Canada ends first-time home buyer incentive

The FTHBI program discontinues, leaving future homeowners seeking new paths to affordability

Canada ends first-time home buyer incentive

The Canada Mortgage and Housing Corporation (CMHC) has officially terminated the First-Time Home Buyer Incentive (FTHBI), according to BNN Bloomberg.

The cutoff for new or revised FTHBI applications is set for March 21 at midnight Eastern Time. Submissions beyond this deadline will be subjected to manual review, with the final date for manual review requests being March 25 at midnight Eastern Time.

Following these dates, CMHC has declared that “no new approvals will be granted” after March 31.

Daniel Vyner, principal broker at DV Capital, criticized the program for its limitations, specifically pointing out that “the program was restrictive, primarily around the maximum allowable income levels as well as maximum property values.”

This design flaw made the program less than ideal in regions where the average purchase price exceeded these thresholds.

The initiative's inability to meet its objectives is underscored by its usage of only $408.92m out of a budgeted $1.25bn, assisting merely 22,826 homebuyers against a target of 100,000.

Launched in September 2019, the FTHBI aimed to make home ownership more accessible by offering new homeowners an interest-free loan in exchange for a stake in the home's equity, thereby reducing monthly mortgage payments without increasing down payment costs.

Qualifying buyers were offered a loan ranging from five to ten percent, with the requirement to repay the FTHBI loan, plus the additional equity percentage, either upon selling the home or at the 25-year ownership mark, according to Penelope Graham, the director of content at Ratehub.ca.

However, the program “struggled to find its footing,” particularly in larger cities where property value caps seemed unrealistic.

Critiques of the program extend to its fundamental structure.

James Laird, co-CEO of Ratehub.ca and president of CanWise mortgage lender, highlighted the program's significant flaws, stating that “allowing all consumers to amortize their mortgage over 30 years has always been a better way to help first-time home buyers.”

Laird also pointed out the oddity of “owning a home with the government,” emphasizing the government's benefit from property value appreciation without contributing to maintenance costs.

Furthermore, eligibility constraints—such as requiring buyers to have annual incomes of $120,000 or less, with the combined incentive and mortgage capped at four times the buyer's income—were seen as too limiting.

This cap was slightly raised to $150,000 for cities like Toronto, Vancouver, and Victoria in May 2021, but the program remained applicable only for insured mortgages with a purchase price of under $1m.

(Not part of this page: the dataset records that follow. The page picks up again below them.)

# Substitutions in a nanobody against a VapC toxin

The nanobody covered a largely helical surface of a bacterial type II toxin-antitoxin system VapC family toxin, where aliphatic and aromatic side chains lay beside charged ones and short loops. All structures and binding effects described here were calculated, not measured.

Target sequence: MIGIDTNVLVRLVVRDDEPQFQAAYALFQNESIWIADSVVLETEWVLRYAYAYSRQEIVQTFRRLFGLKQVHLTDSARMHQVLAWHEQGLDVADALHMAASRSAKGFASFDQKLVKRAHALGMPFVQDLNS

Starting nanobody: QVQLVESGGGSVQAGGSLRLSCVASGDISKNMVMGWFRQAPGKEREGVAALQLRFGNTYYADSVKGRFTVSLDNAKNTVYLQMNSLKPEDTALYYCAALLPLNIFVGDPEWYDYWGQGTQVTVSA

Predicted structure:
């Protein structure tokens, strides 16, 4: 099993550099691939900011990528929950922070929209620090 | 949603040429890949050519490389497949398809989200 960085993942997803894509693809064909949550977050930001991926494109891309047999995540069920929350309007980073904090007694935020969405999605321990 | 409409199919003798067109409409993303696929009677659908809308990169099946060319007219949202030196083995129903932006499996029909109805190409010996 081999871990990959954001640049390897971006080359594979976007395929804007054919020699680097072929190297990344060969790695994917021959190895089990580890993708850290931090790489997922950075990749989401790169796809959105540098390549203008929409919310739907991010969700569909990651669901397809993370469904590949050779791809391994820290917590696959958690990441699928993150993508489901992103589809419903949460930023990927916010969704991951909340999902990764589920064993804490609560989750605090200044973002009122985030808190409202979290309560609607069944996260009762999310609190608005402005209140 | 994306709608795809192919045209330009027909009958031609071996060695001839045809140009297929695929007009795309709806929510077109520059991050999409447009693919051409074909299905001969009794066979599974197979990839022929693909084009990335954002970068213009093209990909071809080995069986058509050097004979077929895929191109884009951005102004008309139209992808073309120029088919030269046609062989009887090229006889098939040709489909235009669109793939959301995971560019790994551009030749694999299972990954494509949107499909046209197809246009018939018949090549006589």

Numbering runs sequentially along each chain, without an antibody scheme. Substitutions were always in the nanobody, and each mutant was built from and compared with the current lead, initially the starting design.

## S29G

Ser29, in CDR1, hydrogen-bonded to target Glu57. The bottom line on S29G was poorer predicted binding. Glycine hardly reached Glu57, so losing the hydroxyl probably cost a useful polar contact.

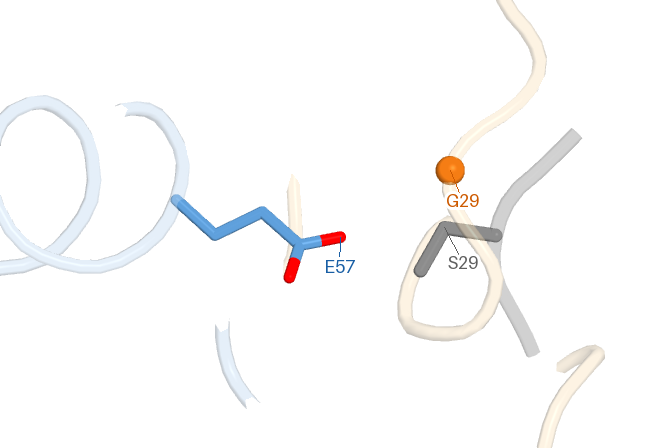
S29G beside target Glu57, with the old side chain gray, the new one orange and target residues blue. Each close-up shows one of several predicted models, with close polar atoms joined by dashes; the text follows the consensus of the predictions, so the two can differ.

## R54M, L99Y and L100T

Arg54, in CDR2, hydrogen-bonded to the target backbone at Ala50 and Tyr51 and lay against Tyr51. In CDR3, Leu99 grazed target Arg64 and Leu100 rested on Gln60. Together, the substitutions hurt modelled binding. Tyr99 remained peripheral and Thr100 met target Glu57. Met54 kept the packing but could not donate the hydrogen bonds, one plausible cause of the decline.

Considering these challenges, the CMHC has shifted focus towards the First Home Savings Account (FHSA), with over 500,000 Canadians currently using an FHSA account. This pivot is intended to allow the government to “focus on other impactful policy areas.”

Despite the program's discontinuation, voices like Clay Jarvis of NerdWallet Canada express hope that this failure does not deter the government from pursuing innovative measures to facilitate home ownership.

Jarvis advocates for continued efforts to assist first-time home buyers, recognizing the persistent challenge of housing affordability in Canada.